[Dataset records]
= = =
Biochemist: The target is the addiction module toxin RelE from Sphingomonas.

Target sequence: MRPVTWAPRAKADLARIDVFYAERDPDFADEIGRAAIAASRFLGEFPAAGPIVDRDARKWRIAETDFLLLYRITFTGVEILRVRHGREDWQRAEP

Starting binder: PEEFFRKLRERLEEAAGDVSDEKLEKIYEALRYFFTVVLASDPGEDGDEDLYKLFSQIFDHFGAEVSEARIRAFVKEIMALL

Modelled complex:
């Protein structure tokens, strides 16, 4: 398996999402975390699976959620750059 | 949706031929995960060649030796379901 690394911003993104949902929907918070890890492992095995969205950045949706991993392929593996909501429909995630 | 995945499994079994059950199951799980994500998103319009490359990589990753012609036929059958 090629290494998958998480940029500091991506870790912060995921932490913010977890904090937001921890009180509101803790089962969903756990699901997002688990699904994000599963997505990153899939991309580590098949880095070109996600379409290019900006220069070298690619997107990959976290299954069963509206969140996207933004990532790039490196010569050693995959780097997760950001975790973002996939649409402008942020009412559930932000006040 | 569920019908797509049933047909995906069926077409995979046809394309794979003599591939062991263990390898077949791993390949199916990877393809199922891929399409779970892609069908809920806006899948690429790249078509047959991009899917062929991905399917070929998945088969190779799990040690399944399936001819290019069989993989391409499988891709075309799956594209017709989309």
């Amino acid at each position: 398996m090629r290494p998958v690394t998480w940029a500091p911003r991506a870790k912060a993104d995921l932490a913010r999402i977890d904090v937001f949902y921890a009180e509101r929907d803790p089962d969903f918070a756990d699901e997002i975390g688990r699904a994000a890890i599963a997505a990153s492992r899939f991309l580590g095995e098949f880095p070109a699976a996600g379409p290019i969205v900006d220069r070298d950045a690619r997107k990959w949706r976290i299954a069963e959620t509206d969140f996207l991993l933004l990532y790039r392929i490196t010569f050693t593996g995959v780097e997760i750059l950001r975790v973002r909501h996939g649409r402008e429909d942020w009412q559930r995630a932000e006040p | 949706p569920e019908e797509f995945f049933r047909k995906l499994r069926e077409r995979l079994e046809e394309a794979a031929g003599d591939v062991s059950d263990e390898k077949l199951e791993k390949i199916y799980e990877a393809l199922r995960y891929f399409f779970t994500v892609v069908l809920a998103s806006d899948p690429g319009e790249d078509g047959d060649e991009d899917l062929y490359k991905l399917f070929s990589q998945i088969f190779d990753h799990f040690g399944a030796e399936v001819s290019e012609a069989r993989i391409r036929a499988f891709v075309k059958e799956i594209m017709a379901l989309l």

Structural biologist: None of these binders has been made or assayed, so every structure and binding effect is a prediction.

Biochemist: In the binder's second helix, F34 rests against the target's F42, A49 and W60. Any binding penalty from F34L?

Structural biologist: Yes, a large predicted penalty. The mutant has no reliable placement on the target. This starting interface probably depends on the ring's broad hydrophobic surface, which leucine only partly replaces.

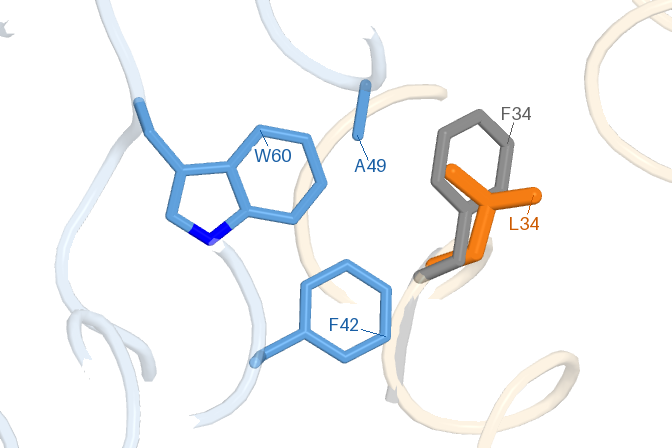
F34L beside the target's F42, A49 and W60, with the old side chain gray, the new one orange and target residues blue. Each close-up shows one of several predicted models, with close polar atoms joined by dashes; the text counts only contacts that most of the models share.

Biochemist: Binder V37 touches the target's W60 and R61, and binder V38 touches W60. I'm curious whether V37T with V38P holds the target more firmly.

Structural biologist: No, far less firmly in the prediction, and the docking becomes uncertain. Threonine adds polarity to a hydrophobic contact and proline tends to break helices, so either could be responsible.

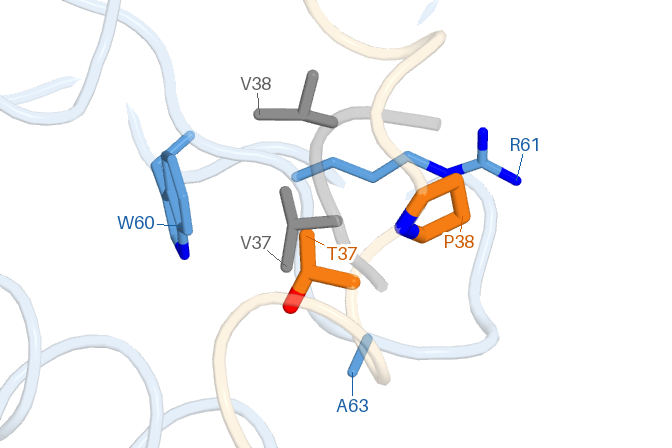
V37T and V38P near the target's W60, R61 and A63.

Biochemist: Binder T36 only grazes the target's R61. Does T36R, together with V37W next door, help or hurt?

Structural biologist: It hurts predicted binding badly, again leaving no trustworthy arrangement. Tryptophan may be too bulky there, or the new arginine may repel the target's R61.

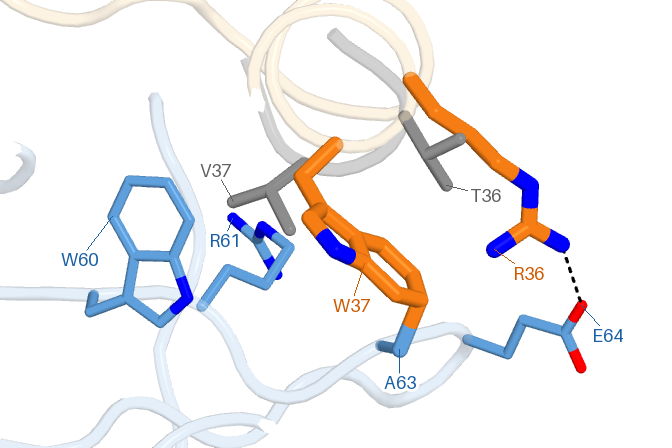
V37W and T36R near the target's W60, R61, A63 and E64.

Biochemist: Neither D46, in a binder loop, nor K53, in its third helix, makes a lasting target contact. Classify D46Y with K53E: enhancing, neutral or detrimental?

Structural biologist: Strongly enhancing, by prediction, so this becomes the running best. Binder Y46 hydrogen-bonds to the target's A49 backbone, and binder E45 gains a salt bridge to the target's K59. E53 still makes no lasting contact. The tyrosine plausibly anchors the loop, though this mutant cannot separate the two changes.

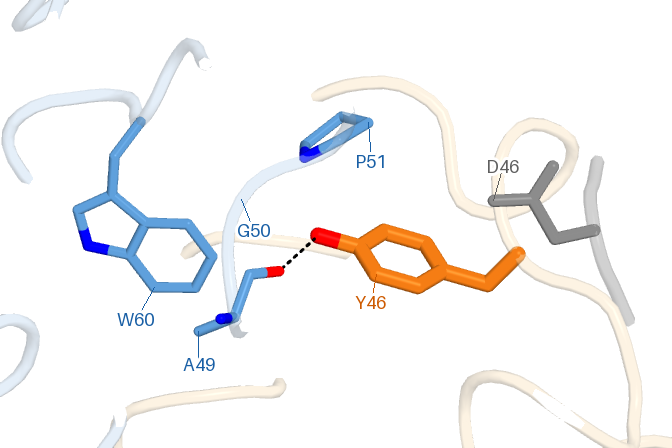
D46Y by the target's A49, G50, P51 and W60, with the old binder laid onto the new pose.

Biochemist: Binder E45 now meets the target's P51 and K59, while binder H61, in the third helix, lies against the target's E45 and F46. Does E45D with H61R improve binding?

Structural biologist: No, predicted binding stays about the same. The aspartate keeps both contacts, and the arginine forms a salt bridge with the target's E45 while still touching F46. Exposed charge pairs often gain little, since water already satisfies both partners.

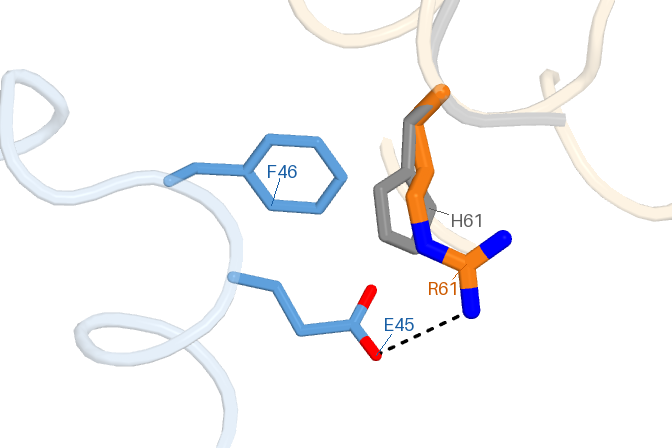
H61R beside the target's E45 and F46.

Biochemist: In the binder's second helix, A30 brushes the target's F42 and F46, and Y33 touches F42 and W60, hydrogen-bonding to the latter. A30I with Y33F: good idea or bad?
= = =
* _BRIEF_: Return, word for word, the lines from the one containing "H61R beside the target's E45 and F46." through the end of the data above, both ends included, and nothing else.

* _SOLVED PROBLEM_:
H61R beside the target's E45 and F46.

Biochemist: In the binder's second helix, A30 brushes the target's F42 and F46, and Y33 touches F42 and W60, hydrogen-bonding to the latter. A30I with Y33F: good idea or bad?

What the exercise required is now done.